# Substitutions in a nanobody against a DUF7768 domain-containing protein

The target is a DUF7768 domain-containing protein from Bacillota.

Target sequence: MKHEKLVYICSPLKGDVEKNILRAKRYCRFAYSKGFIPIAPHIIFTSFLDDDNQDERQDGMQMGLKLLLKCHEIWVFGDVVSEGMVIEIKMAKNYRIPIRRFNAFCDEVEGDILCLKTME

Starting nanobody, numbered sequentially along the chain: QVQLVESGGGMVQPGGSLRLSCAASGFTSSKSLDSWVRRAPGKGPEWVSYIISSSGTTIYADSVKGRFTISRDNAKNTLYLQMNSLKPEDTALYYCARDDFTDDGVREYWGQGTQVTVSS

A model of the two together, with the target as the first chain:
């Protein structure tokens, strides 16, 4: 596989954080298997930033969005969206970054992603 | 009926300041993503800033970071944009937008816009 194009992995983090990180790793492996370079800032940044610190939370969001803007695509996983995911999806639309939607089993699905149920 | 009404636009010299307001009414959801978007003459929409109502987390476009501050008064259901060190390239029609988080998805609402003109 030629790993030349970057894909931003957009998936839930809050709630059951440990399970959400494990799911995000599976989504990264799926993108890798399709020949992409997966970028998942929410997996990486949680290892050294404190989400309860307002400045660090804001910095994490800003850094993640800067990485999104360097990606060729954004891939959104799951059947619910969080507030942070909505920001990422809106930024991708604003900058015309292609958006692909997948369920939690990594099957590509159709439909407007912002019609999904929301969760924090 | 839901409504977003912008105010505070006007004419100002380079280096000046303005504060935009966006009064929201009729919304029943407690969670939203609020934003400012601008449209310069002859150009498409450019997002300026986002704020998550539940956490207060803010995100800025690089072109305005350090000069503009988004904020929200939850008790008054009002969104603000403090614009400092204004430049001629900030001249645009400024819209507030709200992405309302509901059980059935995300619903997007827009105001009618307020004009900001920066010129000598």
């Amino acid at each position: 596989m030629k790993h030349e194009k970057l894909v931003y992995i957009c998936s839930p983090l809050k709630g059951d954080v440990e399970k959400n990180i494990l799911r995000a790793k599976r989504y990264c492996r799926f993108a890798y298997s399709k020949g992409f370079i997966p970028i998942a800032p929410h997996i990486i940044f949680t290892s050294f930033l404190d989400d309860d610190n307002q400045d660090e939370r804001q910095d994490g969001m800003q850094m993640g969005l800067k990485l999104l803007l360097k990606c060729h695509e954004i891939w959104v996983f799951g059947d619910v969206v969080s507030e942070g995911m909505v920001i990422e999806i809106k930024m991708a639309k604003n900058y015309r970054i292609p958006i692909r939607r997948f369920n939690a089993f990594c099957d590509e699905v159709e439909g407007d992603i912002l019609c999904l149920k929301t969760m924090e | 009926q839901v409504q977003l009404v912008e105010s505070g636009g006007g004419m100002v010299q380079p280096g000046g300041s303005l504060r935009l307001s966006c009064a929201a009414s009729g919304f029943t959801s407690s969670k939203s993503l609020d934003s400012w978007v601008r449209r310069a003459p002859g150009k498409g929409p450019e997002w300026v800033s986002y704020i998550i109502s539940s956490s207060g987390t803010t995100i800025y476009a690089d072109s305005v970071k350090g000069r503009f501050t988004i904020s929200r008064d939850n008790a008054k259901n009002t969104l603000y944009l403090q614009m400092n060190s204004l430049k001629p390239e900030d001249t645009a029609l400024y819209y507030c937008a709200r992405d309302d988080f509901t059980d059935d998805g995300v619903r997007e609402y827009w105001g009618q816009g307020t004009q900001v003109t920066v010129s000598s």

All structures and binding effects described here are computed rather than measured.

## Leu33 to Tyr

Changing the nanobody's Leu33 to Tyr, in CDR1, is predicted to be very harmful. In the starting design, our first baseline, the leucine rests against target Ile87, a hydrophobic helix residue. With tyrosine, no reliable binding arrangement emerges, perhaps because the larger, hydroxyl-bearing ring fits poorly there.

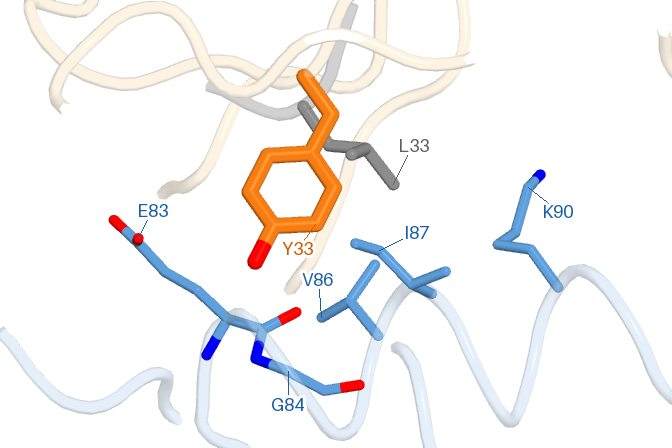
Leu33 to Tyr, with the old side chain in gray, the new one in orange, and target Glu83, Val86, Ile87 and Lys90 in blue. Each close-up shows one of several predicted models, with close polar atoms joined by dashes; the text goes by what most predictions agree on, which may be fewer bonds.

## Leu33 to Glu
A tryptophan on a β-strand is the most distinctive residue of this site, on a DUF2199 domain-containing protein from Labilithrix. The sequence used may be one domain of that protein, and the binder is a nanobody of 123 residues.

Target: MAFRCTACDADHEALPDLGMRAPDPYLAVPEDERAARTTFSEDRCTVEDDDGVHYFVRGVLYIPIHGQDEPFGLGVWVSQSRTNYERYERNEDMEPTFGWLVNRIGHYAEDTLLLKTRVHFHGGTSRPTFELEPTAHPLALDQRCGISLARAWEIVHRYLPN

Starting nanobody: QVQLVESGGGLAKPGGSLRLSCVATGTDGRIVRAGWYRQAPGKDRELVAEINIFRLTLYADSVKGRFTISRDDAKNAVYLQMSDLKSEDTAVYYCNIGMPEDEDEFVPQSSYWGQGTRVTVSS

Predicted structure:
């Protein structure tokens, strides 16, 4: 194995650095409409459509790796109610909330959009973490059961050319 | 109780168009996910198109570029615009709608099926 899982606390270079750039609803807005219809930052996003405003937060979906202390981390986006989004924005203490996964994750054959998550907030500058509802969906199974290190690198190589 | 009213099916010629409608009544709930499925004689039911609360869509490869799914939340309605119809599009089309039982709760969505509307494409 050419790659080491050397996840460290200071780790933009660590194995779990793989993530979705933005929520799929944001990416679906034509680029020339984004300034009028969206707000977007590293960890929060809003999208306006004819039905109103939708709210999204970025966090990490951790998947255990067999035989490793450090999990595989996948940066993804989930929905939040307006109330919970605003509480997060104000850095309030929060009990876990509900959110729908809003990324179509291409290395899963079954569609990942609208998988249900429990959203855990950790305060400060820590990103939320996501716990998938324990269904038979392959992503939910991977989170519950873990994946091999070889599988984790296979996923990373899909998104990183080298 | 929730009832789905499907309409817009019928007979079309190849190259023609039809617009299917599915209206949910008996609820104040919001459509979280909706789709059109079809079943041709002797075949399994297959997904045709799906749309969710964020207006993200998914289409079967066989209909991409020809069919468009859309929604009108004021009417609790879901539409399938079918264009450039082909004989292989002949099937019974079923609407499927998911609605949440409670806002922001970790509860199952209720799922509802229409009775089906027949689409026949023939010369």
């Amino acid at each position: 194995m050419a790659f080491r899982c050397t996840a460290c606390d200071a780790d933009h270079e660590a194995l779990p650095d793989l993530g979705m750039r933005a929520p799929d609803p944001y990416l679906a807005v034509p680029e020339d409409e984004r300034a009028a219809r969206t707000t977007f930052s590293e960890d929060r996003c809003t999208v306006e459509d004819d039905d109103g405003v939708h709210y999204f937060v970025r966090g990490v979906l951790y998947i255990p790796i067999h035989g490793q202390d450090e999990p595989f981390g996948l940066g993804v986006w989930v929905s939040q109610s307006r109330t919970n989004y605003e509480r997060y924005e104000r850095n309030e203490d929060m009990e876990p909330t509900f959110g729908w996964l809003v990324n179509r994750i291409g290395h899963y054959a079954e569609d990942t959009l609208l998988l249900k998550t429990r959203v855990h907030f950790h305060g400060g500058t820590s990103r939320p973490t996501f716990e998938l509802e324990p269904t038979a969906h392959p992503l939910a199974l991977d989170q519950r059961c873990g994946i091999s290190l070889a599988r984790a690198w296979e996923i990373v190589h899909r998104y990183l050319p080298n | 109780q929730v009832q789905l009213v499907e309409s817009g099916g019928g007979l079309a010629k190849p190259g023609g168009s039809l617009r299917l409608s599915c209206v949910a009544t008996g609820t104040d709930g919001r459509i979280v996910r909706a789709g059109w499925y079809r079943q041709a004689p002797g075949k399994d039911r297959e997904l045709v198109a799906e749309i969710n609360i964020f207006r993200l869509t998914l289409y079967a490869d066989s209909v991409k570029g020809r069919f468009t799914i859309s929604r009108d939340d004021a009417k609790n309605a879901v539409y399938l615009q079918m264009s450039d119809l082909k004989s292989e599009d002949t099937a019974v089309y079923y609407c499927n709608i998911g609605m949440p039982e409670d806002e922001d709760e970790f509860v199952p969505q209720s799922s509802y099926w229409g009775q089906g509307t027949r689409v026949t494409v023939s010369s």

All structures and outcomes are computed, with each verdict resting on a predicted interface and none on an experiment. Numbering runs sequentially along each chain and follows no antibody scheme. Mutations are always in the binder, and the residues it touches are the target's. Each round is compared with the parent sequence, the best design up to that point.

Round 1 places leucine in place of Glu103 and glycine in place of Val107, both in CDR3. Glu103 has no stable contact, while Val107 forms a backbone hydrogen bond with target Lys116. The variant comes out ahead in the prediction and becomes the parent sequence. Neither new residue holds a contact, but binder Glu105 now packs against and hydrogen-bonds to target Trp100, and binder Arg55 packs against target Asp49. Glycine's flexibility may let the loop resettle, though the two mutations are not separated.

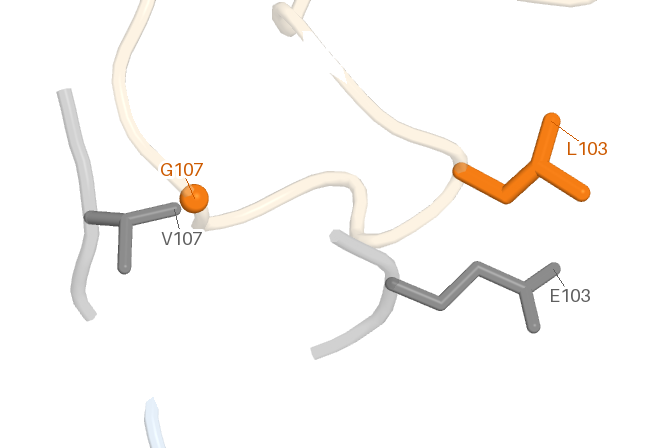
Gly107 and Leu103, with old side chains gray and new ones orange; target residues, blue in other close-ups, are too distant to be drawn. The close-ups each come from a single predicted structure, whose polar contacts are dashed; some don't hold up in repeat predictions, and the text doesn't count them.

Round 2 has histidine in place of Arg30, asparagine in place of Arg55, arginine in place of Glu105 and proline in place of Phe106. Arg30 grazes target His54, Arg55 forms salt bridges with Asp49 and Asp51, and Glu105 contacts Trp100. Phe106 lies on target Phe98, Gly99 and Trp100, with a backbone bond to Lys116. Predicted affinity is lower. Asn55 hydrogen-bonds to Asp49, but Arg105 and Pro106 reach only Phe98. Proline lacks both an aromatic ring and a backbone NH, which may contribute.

------------------------------------------------------------

• Task requirements: Working through the records above, copy each line in which "along" is found.

• Final answer:
Starting nanobody, numbered sequentially along the chain: QVQLVESGGGMVQPGGSLRLSCAASGFTSSKSLDSWVRRAPGKGPEWVSYIISSSGTTIYADSVKGRFTISRDNAKNTLYLQMNSLKPEDTALYYCARDDFTDDGVREYWGQGTQVTVSS
All structures and outcomes are computed, with each verdict resting on a predicted interface and none on an experiment. Numbering runs sequentially along each chain and follows no antibody scheme. Mutations are always in the binder, and the residues it touches are the target's. Each round is compared with the parent sequence, the best design up to that point.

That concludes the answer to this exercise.